Monday, February 24, 2014
Memories Aren't Kept in Material Things
After my mom passed away in 2009, my sister and I had the task of cleaning up the house and putting it up for sale. This meant going through all her things and deciding what was what. We trashed a lot. We kept a lot more.
I moved out of the house and brought more than half of it with me in storage boxes and shoved it into my spacious size 1300 square foot townhouse. It wasn't comfortable but it fit. Then, I downsized to a modest 900 sq. foot apartment with the husband and half of the went into storage and the other half is clogging up our closests and floors.
We have stuff EVERYWHERE. And I mean everywhere. Our apartment is bursting at the seams along with our extra storage unit where we keep everything else. ok, by "we" and "our", I actually mean, "me" and "mine."
This is one area where the, "What's mine is yours," concept of marriage does not apply. It's my junk and my husband is in now way responsible for it explosion. And quite frankly, he might just be ready to ship me and my junk overseas. I have heard, "Why do we have all this stuff?" more times than I would like to count. I never got it. Never really understood.
I mean, I might need that sparkly shirt I haven't worn in 2 years if I'm invited to a 16 year olds birthday party.
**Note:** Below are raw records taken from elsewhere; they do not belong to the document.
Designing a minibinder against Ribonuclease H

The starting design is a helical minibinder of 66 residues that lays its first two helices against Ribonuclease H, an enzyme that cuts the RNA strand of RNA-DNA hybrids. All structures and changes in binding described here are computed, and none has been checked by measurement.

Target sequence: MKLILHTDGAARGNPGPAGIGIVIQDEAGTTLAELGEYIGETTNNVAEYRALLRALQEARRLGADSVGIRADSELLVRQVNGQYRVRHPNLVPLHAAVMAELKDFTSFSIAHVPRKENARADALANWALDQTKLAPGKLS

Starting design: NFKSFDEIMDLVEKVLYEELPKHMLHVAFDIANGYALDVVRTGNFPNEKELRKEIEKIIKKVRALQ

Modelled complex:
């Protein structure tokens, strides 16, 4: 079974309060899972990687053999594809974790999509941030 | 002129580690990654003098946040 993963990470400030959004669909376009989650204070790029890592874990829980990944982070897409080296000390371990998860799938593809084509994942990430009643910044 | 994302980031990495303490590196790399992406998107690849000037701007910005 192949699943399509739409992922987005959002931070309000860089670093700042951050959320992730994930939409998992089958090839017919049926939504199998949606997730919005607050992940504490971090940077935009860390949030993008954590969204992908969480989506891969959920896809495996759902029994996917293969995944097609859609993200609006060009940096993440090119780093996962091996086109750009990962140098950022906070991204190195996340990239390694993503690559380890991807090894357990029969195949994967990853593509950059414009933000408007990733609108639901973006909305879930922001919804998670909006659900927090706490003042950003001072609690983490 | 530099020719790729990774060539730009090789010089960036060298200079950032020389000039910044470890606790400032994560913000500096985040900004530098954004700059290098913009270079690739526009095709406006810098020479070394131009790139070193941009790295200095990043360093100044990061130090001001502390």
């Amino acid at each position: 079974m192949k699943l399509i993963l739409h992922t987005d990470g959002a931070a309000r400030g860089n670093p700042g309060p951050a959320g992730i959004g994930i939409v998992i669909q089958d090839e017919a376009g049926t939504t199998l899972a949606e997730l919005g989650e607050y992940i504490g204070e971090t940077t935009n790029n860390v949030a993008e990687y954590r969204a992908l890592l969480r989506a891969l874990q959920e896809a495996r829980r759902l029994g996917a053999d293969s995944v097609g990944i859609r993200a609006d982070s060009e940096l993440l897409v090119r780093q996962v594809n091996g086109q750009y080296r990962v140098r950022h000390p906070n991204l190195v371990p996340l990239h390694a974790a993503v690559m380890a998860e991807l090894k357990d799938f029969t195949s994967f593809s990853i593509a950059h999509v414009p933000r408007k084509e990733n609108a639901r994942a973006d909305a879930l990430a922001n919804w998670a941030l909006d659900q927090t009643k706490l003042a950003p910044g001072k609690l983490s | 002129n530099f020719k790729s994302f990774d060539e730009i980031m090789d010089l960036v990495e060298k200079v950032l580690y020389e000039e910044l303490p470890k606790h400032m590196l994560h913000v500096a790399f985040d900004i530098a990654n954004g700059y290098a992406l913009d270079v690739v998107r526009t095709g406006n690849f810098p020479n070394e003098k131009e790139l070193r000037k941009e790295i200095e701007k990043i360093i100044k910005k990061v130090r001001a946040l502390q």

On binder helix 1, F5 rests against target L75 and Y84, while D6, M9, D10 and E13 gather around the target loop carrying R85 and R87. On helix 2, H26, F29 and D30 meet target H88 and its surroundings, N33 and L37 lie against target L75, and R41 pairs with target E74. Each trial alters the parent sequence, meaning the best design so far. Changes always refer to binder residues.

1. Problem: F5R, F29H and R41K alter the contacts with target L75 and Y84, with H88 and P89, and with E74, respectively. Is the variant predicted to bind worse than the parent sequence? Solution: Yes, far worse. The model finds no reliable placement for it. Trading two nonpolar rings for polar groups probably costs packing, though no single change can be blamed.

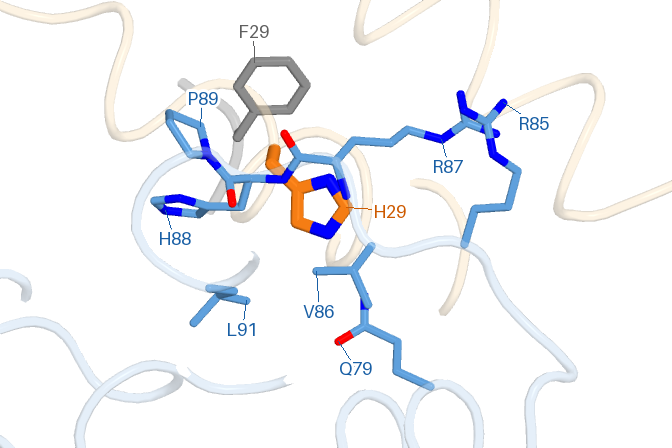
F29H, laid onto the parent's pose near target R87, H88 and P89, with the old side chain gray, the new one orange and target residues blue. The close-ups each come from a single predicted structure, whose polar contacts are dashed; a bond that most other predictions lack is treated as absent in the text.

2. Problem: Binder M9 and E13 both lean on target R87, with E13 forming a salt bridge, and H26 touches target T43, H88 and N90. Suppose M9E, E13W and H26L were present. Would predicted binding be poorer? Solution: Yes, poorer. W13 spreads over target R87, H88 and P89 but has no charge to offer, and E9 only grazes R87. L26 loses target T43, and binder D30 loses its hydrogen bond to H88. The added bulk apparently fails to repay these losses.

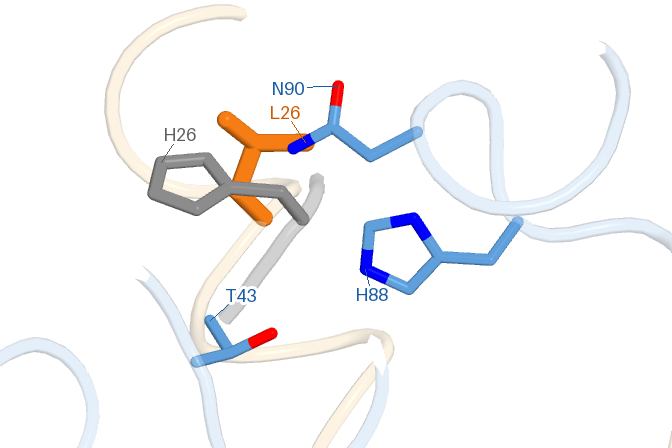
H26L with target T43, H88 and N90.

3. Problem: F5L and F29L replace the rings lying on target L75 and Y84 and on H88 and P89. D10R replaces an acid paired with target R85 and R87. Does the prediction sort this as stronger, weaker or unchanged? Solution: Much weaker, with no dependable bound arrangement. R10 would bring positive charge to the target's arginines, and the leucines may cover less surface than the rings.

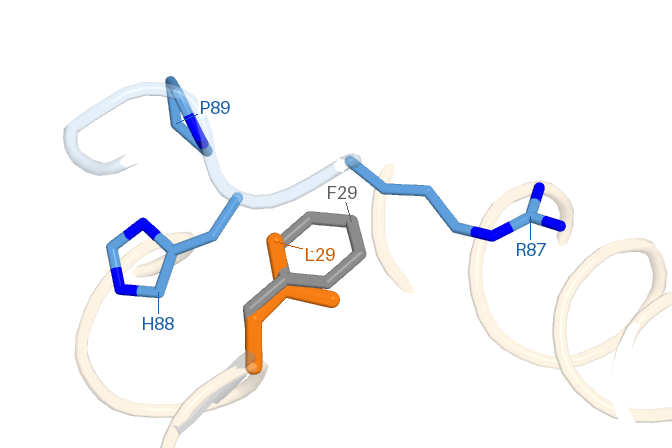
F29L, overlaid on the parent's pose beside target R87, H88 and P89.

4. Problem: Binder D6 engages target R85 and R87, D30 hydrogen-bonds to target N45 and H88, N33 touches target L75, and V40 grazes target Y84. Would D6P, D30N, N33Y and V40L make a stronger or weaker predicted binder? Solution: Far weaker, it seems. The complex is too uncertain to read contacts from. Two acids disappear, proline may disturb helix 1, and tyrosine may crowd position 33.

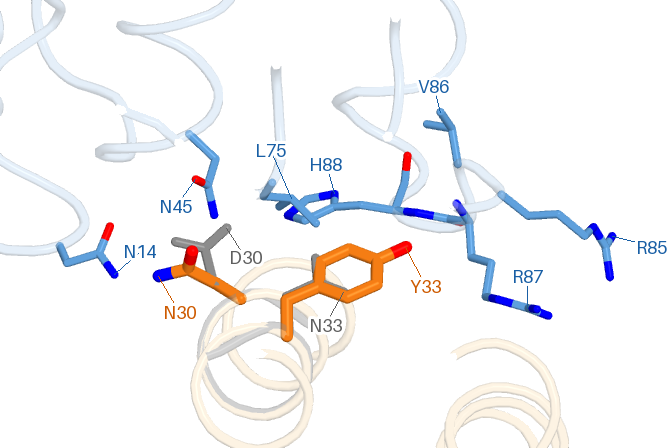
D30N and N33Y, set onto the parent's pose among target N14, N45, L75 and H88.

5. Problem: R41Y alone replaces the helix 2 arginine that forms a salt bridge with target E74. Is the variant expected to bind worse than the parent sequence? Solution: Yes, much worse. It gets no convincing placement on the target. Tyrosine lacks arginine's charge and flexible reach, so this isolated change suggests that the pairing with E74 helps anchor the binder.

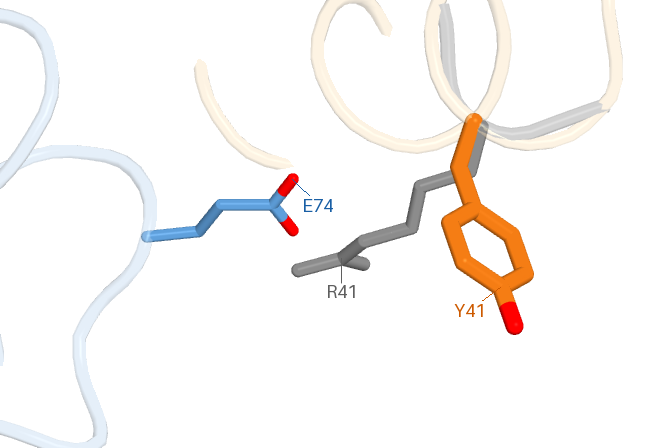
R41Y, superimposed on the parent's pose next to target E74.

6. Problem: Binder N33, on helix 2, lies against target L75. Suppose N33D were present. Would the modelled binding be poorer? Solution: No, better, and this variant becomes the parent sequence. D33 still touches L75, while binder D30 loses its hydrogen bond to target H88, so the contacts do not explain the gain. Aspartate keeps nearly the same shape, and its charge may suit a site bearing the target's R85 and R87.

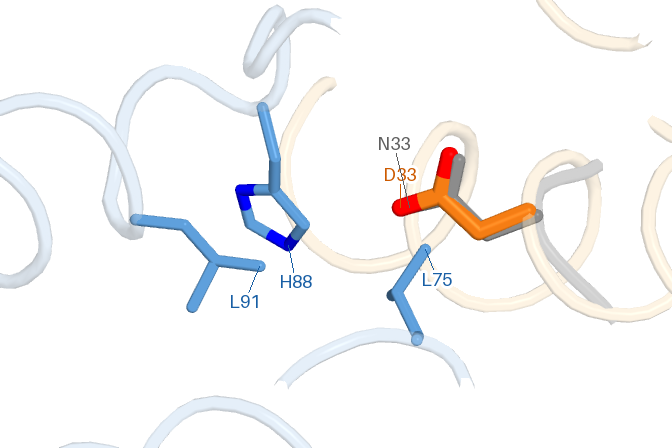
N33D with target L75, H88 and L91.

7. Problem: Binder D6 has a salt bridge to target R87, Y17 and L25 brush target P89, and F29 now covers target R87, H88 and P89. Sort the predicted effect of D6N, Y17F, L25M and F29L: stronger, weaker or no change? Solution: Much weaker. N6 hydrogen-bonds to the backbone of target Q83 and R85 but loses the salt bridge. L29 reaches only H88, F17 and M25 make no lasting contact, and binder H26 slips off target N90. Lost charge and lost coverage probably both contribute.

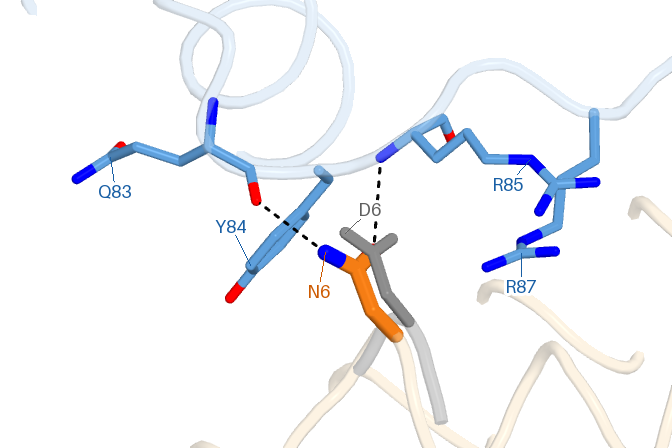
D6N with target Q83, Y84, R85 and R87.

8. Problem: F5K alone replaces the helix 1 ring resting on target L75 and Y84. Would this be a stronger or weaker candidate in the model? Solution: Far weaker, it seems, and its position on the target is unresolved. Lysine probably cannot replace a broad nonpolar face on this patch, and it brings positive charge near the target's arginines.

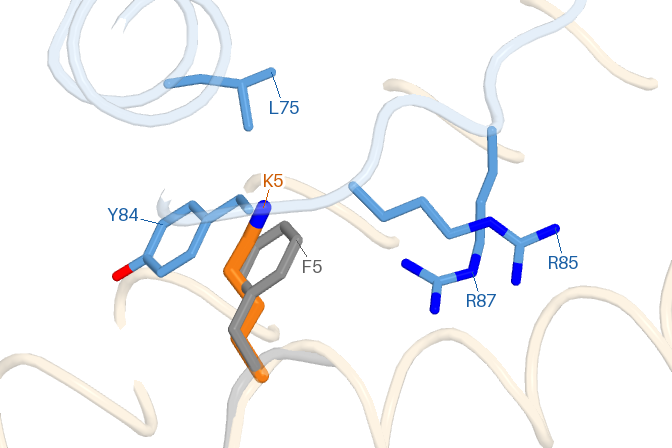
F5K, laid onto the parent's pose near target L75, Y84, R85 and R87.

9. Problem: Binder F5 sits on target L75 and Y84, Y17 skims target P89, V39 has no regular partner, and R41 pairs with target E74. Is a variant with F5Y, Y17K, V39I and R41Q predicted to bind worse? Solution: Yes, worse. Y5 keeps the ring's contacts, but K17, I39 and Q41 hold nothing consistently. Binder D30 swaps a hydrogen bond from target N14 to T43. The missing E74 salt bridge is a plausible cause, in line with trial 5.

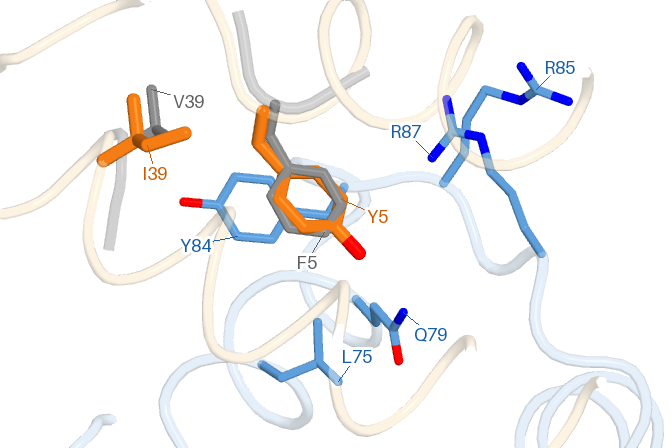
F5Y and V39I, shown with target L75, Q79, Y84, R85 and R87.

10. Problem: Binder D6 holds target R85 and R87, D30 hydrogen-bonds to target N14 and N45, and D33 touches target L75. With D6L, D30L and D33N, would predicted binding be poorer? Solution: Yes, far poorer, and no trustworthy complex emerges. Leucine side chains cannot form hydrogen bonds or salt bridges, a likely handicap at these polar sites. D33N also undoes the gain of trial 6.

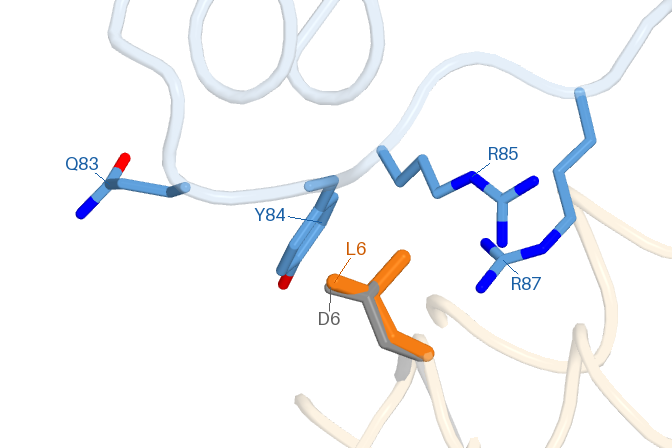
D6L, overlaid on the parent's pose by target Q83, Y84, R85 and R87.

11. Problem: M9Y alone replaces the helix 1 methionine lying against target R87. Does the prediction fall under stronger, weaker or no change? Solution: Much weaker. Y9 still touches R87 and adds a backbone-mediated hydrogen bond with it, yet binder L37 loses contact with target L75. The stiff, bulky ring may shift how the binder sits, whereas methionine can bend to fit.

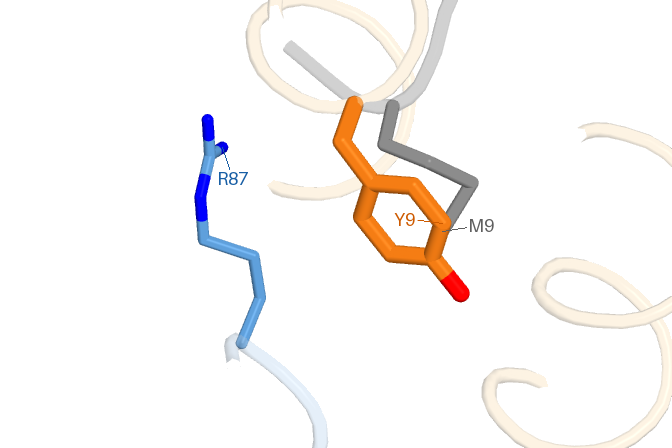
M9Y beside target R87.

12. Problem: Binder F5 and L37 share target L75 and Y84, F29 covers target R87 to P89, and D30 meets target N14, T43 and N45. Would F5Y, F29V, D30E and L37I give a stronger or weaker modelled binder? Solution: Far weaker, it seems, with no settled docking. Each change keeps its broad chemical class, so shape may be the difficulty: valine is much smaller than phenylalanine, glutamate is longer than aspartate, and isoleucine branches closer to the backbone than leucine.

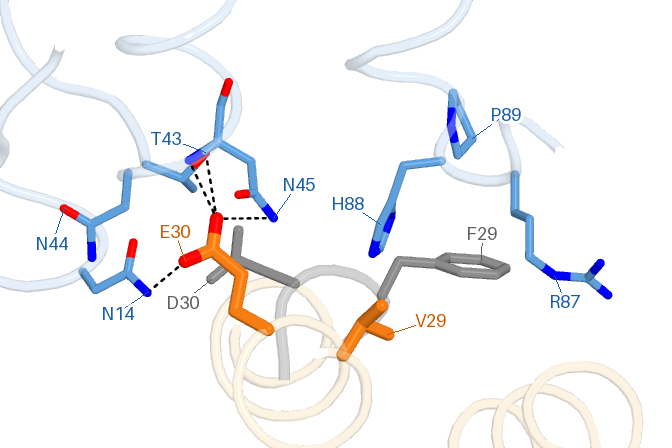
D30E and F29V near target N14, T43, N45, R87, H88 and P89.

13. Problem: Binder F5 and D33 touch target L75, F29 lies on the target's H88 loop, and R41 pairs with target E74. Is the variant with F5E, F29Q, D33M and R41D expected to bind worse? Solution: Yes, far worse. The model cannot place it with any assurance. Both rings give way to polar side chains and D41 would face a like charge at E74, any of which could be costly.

Or i I am ever out of hobbies, that clarinet could come in handy. My favorite one is the fact that I should save that for our future home/future kids/future life.
But something else also hit me, most likely that fell out of a closet. Or I fell over something one too many times. It could also be me struggling to get our storage unit open because it's stuffed like a turkey at Thanksgiving. Enough is enough.
I found I held on to a lot of stuff that was my mom's or in our old house, just to keep the memories and the joy. But lately, these items I held onto to keep the happiness from my mom's life are actually causing me more stress. Every time I open another full closet. Every time I have to take a drive to the storage unit. Every time I think of the boxes at my in-laws.
It's time for these material things to move on from me. Let them move to a house where they will make new memories with a shelf my mom had my grandma's bells on or playing my mom's old records. My mom's smile will not leave my memory just because these "things" are. The memory of her dancing in a Disney store won't mysteriously disappear when I ship off a carton of holiday decorations. And I will still remember the shopping trips that were made for the shirts I can't seem to say good-bye to.
Four piles of trash have made their way out the door in the past month. Another full pile has made it's way to donations. (Hello, tax deduction.) And I am finally feeling a little lighter.
The emotional weight is starting to lift and my closets are starting to look a little more roomy. Those material things don't make me. My family, friends and who I am as a person make me. It wasn't hard letting those "things" go. That's because they are just" thing." Not memories.
Have you ever held onto sentimental items? Do you live a minimalist life and would like to share some tips?